In the records that follow, the lines from the one containing "Binder substitution Q55N" to the one containing "Binder substitution M47R", inclusive, are to be given again exactly.

(Dataset excerpts)
⁂

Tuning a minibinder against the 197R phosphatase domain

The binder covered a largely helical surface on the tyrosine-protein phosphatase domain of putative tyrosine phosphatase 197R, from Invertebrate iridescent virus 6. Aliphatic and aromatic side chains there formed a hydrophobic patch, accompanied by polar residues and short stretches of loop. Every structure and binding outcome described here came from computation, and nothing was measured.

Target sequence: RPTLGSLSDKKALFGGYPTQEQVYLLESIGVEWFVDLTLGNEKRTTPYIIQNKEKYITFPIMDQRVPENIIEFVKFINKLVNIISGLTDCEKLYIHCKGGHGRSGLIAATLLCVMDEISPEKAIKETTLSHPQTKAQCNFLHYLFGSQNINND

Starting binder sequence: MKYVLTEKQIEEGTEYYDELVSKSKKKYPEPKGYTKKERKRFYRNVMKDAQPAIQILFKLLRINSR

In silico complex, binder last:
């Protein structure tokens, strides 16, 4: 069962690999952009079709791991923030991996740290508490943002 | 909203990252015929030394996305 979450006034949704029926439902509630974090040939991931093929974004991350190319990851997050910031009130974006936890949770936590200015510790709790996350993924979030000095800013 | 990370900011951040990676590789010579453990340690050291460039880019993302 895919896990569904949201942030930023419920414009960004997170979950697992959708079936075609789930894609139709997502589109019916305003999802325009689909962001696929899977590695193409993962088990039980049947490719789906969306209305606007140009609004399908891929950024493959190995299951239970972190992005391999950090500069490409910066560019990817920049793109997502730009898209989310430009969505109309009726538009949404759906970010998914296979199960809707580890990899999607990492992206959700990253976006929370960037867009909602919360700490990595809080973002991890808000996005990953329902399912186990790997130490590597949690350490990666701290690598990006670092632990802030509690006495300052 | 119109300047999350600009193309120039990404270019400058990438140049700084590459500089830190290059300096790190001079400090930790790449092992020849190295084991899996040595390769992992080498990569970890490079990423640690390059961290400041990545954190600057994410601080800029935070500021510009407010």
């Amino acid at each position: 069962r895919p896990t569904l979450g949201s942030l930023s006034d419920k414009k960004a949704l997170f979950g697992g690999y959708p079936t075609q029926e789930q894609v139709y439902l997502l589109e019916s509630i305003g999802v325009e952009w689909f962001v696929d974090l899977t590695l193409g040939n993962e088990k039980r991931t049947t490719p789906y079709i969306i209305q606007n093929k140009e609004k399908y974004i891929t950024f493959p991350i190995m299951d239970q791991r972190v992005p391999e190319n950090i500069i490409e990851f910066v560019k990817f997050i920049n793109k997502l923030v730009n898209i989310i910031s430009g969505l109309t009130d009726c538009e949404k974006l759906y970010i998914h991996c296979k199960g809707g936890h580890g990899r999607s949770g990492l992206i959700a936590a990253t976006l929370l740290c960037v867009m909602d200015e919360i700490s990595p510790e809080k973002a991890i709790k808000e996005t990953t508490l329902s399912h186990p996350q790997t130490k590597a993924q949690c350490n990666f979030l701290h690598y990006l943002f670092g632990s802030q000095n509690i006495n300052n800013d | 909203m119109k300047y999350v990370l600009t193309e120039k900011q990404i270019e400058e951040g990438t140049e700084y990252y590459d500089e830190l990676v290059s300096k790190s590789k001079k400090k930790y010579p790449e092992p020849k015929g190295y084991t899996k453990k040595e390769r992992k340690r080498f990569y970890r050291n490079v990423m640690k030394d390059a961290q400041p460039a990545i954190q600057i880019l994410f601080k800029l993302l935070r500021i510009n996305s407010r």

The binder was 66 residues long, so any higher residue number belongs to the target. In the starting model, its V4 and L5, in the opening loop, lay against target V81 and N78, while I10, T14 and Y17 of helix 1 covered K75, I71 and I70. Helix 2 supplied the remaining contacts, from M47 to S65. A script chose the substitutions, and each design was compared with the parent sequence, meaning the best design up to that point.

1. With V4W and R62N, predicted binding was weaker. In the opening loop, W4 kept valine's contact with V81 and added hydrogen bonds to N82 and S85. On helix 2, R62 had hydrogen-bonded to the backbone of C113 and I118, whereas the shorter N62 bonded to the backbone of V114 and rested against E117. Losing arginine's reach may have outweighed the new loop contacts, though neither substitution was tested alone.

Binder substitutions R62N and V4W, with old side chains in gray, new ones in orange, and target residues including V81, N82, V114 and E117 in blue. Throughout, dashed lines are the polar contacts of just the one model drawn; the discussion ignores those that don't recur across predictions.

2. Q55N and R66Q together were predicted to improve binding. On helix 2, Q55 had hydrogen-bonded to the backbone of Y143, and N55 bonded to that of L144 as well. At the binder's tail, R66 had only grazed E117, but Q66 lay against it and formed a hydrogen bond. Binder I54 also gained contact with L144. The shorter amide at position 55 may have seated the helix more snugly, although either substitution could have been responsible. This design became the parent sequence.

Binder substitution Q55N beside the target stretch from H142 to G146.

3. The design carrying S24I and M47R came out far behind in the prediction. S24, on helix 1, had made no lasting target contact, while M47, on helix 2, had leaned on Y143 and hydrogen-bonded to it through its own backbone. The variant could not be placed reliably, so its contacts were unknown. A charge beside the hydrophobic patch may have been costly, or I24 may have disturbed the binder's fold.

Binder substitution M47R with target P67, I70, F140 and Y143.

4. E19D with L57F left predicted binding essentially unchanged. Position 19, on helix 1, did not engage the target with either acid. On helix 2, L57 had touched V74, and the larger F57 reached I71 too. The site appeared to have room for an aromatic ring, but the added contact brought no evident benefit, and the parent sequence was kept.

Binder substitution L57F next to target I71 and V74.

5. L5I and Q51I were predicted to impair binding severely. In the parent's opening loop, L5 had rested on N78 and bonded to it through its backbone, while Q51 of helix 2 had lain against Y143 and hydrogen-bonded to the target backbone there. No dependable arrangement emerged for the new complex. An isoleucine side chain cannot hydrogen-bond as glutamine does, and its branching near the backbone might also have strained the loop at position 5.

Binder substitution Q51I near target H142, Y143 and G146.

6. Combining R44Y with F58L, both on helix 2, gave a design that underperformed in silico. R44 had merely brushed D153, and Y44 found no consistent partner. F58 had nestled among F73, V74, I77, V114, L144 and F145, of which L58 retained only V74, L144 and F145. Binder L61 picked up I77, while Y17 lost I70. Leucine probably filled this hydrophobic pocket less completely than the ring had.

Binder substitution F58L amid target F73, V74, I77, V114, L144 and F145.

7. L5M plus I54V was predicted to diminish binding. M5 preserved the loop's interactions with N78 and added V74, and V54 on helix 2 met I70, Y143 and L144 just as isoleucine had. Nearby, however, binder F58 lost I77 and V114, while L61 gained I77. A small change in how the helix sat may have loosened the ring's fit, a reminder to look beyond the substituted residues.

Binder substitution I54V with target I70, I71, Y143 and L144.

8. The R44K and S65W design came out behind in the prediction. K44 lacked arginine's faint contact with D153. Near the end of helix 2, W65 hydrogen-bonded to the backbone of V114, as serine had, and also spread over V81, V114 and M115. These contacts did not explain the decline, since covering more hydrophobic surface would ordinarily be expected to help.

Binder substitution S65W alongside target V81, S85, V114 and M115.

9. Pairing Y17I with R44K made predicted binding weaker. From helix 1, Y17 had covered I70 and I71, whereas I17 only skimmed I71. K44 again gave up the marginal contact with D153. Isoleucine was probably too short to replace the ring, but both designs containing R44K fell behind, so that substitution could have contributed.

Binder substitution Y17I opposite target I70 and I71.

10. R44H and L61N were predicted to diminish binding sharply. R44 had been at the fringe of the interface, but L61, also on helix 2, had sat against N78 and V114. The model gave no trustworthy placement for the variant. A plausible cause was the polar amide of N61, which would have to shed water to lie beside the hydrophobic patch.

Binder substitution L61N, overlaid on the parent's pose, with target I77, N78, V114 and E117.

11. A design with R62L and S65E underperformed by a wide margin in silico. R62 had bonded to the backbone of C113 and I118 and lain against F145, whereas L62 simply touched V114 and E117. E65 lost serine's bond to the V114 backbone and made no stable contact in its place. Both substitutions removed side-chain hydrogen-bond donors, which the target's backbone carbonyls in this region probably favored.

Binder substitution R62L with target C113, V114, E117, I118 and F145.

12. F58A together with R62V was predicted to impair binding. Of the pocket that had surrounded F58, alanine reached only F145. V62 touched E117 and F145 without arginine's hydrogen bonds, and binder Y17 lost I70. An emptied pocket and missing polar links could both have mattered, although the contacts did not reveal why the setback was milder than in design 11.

⁂

▶ _Result below_:
Binder substitution Q55N beside the target stretch from H142 to G146.

3. The design carrying S24I and M47R came out far behind in the prediction. S24, on helix 1, had made no lasting target contact, while M47, on helix 2, had leaned on Y143 and hydrogen-bonded to it through its own backbone. The variant could not be placed reliably, so its contacts were unknown. A charge beside the hydrophobic patch may have been costly, or I24 may have disturbed the binder's fold.

Binder substitution M47R with target P67, I70, F140 and Y143.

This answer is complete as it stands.